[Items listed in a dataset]
━━━━
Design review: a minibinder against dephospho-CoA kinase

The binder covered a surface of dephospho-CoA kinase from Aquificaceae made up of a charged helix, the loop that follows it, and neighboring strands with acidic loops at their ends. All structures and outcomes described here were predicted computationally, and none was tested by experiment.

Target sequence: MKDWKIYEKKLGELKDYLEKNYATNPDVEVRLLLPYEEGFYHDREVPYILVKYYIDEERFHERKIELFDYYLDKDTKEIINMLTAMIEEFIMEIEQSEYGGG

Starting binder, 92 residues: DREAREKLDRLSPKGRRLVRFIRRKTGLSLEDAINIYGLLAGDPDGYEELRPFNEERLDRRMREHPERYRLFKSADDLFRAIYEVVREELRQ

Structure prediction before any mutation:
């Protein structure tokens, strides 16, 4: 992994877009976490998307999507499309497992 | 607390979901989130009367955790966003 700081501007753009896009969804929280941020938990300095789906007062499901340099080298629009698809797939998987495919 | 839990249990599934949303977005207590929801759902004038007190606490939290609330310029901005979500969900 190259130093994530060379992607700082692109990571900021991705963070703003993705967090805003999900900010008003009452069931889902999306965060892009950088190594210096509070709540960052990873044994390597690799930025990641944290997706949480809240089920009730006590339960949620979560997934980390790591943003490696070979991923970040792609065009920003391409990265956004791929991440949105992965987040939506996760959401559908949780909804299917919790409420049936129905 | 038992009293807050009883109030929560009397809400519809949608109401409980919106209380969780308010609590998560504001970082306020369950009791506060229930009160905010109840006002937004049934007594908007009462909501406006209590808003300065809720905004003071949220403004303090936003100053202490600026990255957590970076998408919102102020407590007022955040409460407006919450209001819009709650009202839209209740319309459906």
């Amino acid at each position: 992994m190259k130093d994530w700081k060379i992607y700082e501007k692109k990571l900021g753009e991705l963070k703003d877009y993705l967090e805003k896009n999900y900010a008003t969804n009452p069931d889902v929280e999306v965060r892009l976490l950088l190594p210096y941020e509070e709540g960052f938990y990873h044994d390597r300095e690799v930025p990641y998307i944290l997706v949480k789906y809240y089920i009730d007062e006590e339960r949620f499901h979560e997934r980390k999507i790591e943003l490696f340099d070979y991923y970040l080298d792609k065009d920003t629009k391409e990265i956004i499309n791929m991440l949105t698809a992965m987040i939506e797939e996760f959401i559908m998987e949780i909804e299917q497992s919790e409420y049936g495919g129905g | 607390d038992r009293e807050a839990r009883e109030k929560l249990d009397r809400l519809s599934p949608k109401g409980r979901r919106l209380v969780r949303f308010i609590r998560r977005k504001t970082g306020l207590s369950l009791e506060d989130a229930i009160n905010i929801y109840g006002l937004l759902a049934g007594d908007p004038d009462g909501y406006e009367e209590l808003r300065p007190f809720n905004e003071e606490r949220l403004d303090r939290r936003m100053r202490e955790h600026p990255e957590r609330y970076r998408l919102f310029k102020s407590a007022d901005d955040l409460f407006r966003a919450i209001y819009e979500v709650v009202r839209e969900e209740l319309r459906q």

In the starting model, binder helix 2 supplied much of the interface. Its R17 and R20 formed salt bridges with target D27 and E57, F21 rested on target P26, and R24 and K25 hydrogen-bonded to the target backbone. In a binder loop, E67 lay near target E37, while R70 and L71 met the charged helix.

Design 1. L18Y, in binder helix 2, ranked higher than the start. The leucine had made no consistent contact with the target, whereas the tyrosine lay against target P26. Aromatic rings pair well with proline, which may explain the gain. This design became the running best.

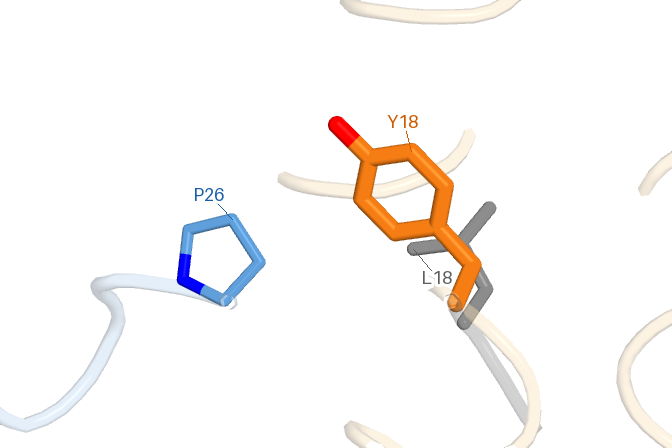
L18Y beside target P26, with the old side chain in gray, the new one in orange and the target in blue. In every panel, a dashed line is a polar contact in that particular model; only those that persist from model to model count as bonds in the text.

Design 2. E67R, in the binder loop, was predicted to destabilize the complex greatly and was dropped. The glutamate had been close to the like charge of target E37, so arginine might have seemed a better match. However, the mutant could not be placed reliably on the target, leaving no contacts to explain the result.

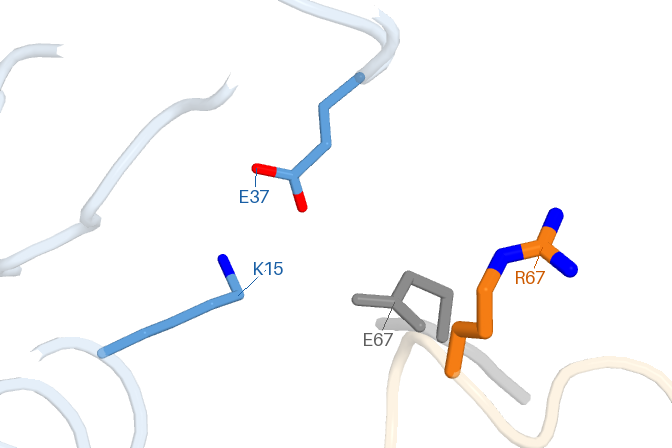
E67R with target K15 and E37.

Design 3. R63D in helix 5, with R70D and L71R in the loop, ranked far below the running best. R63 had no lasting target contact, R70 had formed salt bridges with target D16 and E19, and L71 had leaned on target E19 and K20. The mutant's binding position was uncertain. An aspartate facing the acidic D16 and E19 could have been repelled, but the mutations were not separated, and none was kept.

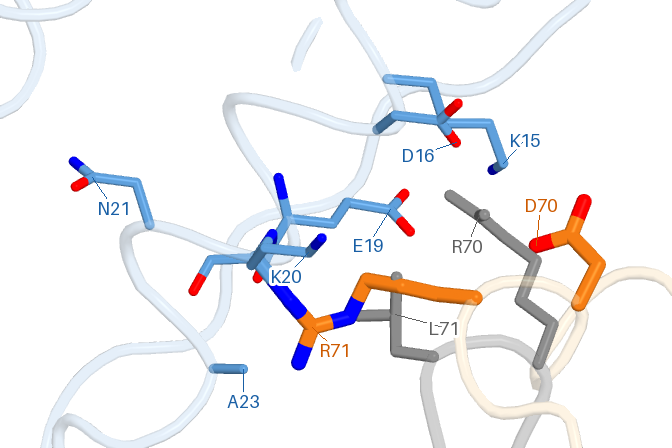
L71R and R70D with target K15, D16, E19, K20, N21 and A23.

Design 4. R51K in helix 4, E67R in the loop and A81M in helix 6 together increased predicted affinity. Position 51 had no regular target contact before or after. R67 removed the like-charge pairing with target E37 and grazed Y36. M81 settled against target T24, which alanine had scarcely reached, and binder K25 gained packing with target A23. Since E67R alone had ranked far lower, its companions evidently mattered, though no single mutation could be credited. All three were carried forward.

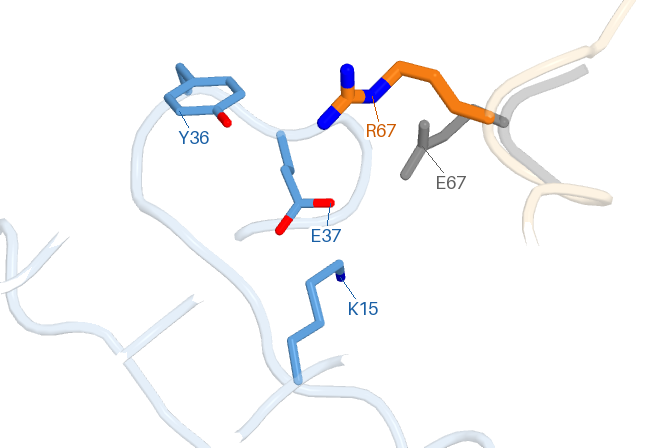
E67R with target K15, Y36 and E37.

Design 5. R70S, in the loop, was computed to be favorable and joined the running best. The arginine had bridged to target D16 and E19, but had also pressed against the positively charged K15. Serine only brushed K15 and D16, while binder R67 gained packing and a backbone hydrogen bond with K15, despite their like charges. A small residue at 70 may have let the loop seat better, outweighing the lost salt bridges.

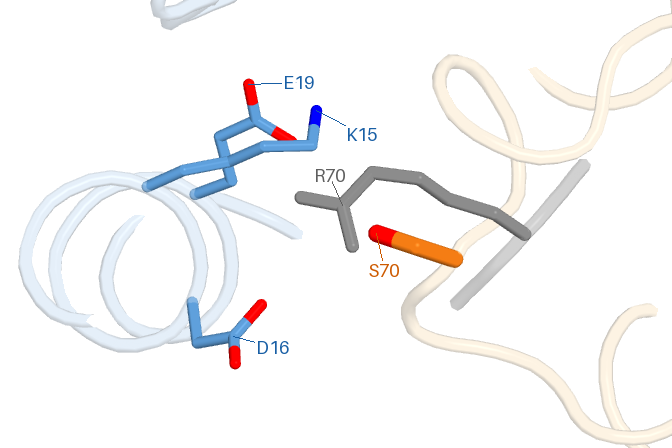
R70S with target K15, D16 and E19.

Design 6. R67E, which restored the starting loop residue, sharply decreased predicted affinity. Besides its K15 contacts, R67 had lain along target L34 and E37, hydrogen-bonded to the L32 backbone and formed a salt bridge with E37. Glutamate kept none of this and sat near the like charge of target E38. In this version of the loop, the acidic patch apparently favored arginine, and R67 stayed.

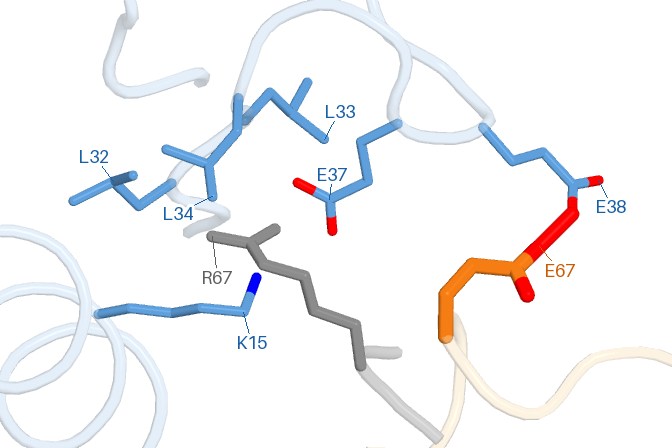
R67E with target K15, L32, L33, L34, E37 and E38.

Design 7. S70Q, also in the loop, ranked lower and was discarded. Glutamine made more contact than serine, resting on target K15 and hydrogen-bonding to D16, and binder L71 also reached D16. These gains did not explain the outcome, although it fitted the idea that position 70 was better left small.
━━━━
Copy, please, exactly the lines that start at the first line of the data and end at the line containing "Structure prediction before", both kept and no others.

Design review: a minibinder against dephospho-CoA kinase

The binder covered a surface of dephospho-CoA kinase from Aquificaceae made up of a charged helix, the loop that follows it, and neighboring strands with acidic loops at their ends. All structures and outcomes described here were predicted computationally, and none was tested by experiment.

Target sequence: MKDWKIYEKKLGELKDYLEKNYATNPDVEVRLLLPYEEGFYHDREVPYILVKYYIDEERFHERKIELFDYYLDKDTKEIINMLTAMIEEFIMEIEQSEYGGG

Starting binder, 92 residues: DREAREKLDRLSPKGRRLVRFIRRKTGLSLEDAINIYGLLAGDPDGYEELRPFNEERLDRRMREHPERYRLFKSADDLFRAIYEVVREELRQ

Structure prediction before any mutation:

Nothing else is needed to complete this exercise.